▶ _THE TASK_
From the entries below, please output exactly the lines starting at the one containing "E52R beside target L40, H54 and H58." and ending at the one containing "Are P44D, L51Y", both included.

▶ _THE RECORDS_
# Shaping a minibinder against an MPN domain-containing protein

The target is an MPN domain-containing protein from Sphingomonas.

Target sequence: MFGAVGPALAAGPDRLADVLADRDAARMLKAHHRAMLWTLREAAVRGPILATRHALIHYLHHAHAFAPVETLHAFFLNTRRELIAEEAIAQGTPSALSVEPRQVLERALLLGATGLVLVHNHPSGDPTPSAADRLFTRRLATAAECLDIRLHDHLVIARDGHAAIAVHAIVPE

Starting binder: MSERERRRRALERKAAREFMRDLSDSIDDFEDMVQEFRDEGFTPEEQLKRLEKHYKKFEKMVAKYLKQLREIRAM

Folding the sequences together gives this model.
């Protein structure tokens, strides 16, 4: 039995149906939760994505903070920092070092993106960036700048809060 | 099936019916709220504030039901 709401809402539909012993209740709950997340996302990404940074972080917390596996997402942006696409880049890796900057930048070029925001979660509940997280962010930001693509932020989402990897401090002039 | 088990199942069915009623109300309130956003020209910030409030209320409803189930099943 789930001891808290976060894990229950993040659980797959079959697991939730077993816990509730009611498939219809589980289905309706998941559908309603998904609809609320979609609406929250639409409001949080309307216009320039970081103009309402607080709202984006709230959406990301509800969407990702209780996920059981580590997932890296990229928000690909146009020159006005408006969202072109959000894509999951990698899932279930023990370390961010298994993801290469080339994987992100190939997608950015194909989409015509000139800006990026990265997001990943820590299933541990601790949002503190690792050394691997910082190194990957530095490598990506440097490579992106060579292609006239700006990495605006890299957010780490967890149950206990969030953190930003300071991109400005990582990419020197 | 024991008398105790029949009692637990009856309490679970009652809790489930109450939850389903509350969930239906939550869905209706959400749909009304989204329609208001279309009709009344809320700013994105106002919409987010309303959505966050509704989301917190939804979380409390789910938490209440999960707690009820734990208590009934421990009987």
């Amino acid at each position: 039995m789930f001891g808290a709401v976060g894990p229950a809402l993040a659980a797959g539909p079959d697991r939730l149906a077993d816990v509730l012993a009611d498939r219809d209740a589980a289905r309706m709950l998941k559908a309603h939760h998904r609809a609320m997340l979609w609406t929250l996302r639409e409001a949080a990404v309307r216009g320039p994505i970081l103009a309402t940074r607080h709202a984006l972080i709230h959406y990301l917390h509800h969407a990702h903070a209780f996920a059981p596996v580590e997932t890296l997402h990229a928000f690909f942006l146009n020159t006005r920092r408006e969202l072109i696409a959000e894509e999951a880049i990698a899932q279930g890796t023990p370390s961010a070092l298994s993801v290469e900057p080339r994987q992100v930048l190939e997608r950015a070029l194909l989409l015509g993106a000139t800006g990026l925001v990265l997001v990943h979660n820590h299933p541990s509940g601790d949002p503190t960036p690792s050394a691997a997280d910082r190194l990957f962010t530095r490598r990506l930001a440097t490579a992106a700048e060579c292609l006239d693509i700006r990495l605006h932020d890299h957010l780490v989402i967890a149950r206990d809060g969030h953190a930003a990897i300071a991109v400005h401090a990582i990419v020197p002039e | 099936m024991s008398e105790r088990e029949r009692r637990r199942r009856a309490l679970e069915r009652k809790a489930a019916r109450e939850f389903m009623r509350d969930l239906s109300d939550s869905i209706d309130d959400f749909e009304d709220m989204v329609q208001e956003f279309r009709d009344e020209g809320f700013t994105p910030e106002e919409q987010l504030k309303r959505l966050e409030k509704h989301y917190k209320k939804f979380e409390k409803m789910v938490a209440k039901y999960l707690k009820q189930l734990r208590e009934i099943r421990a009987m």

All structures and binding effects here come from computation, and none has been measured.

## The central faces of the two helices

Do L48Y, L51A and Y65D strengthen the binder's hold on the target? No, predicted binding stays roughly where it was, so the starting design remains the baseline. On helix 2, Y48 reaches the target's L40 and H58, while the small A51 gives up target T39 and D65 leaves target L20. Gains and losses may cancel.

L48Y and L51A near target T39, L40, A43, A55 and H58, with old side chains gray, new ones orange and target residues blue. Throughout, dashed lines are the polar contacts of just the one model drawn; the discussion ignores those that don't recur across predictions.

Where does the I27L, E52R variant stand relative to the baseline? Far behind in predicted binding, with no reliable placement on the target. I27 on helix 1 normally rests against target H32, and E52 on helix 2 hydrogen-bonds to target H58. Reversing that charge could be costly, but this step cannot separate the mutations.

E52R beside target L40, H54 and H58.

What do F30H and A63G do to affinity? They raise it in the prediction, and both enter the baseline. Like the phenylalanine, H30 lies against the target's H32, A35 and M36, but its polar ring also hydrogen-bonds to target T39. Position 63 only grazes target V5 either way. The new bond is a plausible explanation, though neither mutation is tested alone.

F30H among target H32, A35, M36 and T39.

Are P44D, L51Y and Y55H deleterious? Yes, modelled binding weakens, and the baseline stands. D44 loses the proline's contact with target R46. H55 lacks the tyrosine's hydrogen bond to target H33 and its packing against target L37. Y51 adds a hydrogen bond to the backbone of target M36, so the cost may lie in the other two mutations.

---

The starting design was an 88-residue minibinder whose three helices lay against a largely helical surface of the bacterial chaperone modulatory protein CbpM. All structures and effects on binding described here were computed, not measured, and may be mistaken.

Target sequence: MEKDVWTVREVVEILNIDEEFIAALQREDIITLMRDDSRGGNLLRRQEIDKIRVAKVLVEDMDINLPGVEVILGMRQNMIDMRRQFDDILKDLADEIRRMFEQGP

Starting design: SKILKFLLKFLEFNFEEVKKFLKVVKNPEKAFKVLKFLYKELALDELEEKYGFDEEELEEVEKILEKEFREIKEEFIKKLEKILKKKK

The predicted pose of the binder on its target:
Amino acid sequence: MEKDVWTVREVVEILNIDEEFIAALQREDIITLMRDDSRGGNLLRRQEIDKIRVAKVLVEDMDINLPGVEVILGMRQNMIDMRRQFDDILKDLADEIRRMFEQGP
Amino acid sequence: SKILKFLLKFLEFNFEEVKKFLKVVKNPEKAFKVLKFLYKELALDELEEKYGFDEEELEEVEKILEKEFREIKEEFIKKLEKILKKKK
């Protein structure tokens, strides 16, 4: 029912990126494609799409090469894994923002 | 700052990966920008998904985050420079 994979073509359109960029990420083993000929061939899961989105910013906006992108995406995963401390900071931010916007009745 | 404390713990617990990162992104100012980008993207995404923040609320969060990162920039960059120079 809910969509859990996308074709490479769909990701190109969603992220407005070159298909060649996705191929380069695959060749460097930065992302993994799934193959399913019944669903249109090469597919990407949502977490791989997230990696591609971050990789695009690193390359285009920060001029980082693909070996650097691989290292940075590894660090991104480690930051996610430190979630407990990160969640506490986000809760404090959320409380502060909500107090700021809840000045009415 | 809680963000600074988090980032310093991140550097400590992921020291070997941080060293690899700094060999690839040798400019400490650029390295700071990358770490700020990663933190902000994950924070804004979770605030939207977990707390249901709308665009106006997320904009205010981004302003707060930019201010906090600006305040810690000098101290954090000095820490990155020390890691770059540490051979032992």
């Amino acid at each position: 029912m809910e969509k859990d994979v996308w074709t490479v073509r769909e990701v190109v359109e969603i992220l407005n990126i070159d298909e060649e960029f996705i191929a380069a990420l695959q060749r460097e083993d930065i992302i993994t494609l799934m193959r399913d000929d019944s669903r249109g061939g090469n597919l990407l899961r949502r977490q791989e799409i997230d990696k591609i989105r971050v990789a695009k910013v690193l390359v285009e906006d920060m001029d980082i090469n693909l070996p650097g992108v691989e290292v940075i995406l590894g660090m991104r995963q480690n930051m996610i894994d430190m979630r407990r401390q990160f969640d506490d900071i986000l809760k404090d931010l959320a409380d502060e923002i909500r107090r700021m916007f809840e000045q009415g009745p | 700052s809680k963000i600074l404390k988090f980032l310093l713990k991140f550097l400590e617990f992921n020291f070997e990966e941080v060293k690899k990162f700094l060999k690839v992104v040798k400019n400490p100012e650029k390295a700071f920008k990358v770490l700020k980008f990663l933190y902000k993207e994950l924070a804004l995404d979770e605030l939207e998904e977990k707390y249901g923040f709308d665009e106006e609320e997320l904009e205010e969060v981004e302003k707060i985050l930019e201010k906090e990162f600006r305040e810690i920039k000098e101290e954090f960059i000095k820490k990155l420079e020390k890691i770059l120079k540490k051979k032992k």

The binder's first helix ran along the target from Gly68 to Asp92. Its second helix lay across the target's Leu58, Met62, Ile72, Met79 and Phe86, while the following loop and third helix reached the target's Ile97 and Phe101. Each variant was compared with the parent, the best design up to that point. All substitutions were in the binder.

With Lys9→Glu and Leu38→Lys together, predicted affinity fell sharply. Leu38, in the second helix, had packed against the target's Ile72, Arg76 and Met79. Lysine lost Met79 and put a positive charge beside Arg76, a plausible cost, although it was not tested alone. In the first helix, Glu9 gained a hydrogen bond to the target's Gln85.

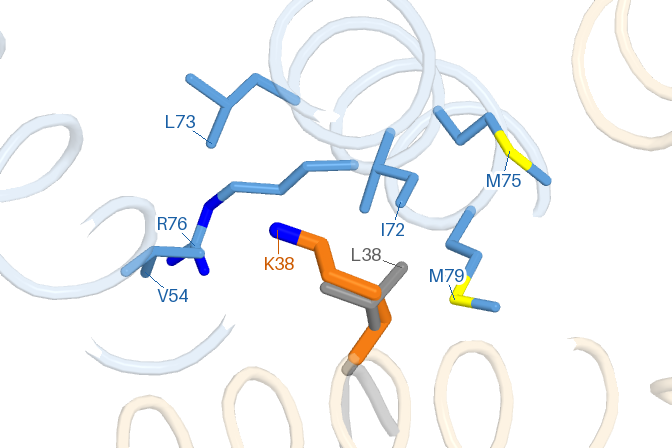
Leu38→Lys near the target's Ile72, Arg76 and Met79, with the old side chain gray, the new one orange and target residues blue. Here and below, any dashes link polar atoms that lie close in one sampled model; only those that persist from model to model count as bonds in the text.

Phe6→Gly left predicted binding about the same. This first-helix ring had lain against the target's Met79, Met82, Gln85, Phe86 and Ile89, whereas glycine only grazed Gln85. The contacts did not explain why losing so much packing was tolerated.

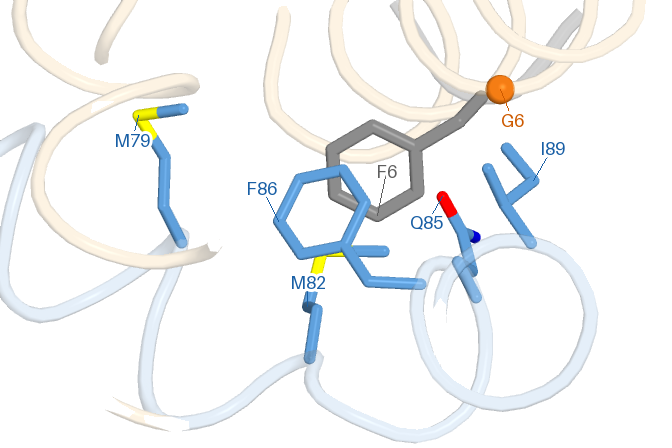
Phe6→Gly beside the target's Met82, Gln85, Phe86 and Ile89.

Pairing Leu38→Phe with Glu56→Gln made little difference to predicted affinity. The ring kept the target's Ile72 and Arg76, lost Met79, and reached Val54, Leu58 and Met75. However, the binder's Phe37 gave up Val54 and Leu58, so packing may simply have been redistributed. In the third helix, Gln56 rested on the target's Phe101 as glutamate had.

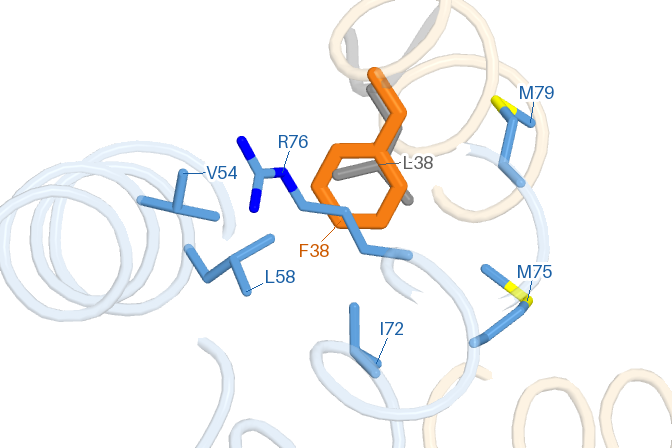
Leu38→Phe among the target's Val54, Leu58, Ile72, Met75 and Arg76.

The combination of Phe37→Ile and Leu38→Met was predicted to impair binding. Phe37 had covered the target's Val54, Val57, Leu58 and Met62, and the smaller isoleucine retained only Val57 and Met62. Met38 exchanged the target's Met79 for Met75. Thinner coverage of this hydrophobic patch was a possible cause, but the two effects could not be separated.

--

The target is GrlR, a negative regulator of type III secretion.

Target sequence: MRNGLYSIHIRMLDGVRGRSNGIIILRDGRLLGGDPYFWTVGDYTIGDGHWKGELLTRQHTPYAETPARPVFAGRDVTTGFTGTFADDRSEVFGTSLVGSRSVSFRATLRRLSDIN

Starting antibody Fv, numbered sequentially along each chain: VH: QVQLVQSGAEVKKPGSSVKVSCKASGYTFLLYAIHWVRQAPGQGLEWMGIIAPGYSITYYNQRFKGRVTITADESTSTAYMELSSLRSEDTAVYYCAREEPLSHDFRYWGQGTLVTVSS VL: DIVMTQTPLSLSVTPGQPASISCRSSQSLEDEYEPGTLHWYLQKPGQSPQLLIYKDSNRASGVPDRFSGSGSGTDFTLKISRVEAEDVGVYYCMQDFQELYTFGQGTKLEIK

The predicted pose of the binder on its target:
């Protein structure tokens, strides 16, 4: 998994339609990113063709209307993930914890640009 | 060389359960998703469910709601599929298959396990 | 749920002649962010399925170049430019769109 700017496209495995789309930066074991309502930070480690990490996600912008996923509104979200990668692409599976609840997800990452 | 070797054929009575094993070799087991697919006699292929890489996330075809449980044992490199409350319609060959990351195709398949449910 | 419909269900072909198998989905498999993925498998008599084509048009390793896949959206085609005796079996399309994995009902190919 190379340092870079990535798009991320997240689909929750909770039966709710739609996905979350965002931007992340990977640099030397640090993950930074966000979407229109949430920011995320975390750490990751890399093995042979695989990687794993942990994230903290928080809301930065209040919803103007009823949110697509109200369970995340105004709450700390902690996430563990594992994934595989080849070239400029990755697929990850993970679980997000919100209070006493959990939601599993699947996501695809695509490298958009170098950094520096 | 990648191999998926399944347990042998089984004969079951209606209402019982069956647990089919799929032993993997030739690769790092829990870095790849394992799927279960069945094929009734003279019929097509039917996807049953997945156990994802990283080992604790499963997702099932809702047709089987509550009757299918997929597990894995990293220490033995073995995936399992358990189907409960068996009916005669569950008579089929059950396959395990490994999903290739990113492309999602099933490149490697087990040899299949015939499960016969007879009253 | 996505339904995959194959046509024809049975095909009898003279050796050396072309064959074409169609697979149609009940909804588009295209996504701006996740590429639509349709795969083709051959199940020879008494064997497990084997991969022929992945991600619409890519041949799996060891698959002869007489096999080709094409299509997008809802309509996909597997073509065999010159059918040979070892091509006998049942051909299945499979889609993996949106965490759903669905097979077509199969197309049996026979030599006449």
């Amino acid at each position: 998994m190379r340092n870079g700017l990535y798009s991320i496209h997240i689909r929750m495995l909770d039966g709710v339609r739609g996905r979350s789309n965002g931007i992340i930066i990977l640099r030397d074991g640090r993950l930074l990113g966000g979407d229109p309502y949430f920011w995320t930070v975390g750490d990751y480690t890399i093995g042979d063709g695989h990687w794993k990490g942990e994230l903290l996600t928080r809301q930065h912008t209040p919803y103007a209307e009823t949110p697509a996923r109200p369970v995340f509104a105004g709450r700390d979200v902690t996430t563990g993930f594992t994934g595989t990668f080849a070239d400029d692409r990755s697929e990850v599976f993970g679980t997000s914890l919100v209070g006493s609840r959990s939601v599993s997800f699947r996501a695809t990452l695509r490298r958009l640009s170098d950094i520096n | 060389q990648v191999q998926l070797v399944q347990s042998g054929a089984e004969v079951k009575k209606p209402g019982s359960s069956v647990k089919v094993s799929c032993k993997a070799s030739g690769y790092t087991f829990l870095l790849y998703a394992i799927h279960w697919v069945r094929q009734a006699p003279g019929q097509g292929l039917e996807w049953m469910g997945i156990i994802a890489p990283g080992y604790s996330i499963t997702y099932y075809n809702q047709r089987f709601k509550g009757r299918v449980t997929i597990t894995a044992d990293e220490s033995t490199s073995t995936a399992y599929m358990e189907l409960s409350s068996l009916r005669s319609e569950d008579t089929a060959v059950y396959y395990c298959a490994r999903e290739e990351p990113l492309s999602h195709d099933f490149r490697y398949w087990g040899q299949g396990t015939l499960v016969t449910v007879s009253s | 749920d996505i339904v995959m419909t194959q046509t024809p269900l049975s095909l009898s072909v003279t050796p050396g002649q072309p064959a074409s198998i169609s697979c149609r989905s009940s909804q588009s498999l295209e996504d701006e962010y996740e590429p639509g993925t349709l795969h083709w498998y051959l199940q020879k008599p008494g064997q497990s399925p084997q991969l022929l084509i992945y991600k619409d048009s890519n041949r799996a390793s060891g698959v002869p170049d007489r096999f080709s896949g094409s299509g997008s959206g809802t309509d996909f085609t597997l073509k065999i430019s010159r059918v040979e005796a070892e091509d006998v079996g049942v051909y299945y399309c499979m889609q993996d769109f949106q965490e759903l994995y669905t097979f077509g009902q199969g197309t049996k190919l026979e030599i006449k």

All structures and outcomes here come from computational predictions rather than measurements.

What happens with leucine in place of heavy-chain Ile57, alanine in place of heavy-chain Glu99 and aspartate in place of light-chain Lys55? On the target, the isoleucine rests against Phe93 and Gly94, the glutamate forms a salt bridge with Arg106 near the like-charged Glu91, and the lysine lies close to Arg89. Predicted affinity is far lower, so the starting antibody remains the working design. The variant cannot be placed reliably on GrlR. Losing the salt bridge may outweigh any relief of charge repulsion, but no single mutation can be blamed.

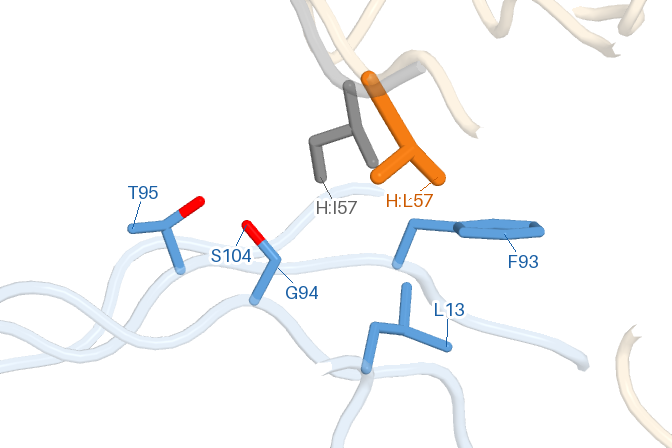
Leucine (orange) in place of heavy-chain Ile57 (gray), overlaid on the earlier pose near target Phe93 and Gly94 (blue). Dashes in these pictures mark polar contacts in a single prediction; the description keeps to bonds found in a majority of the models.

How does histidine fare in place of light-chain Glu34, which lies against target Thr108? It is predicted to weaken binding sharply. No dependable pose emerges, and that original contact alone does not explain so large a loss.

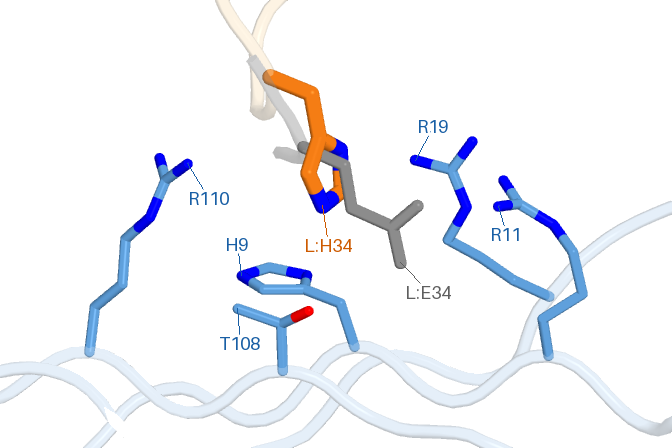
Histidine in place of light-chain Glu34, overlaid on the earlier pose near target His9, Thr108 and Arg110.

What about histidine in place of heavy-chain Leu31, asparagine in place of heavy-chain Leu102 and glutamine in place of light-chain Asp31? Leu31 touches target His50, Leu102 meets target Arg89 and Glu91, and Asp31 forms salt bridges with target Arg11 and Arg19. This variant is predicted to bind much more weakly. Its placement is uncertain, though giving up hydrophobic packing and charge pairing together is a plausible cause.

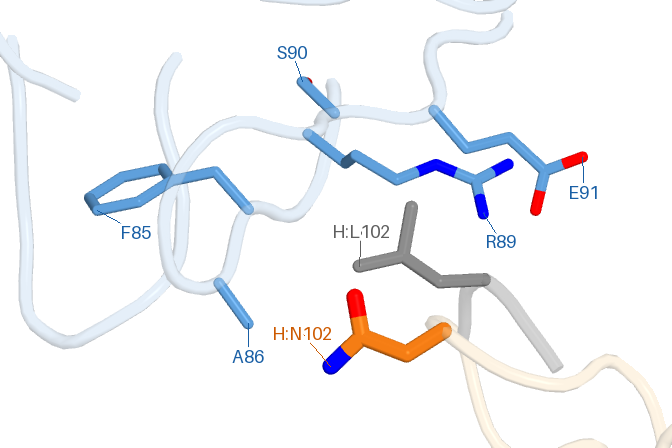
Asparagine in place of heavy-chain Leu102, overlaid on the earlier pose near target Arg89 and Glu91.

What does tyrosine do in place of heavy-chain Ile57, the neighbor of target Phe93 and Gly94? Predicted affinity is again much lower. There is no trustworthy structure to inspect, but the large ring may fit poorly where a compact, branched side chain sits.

▶ _RESULT_
E52R beside target L40, H54 and H58.

What do F30H and A63G do to affinity? They raise it in the prediction, and both enter the baseline. Like the phenylalanine, H30 lies against the target's H32, A35 and M36, but its polar ring also hydrogen-bonds to target T39. Position 63 only grazes target V5 either way. The new bond is a plausible explanation, though neither mutation is tested alone.

F30H among target H32, A35, M36 and T39.

Are P44D, L51Y and Y55H deleterious? Yes, modelled binding weakens, and the baseline stands. D44 loses the proline's contact with target R46. H55 lacks the tyrosine's hydrogen bond to target H33 and its packing against target L37. Y51 adds a hydrogen bond to the backbone of target M36, so the cost may lie in the other two mutations.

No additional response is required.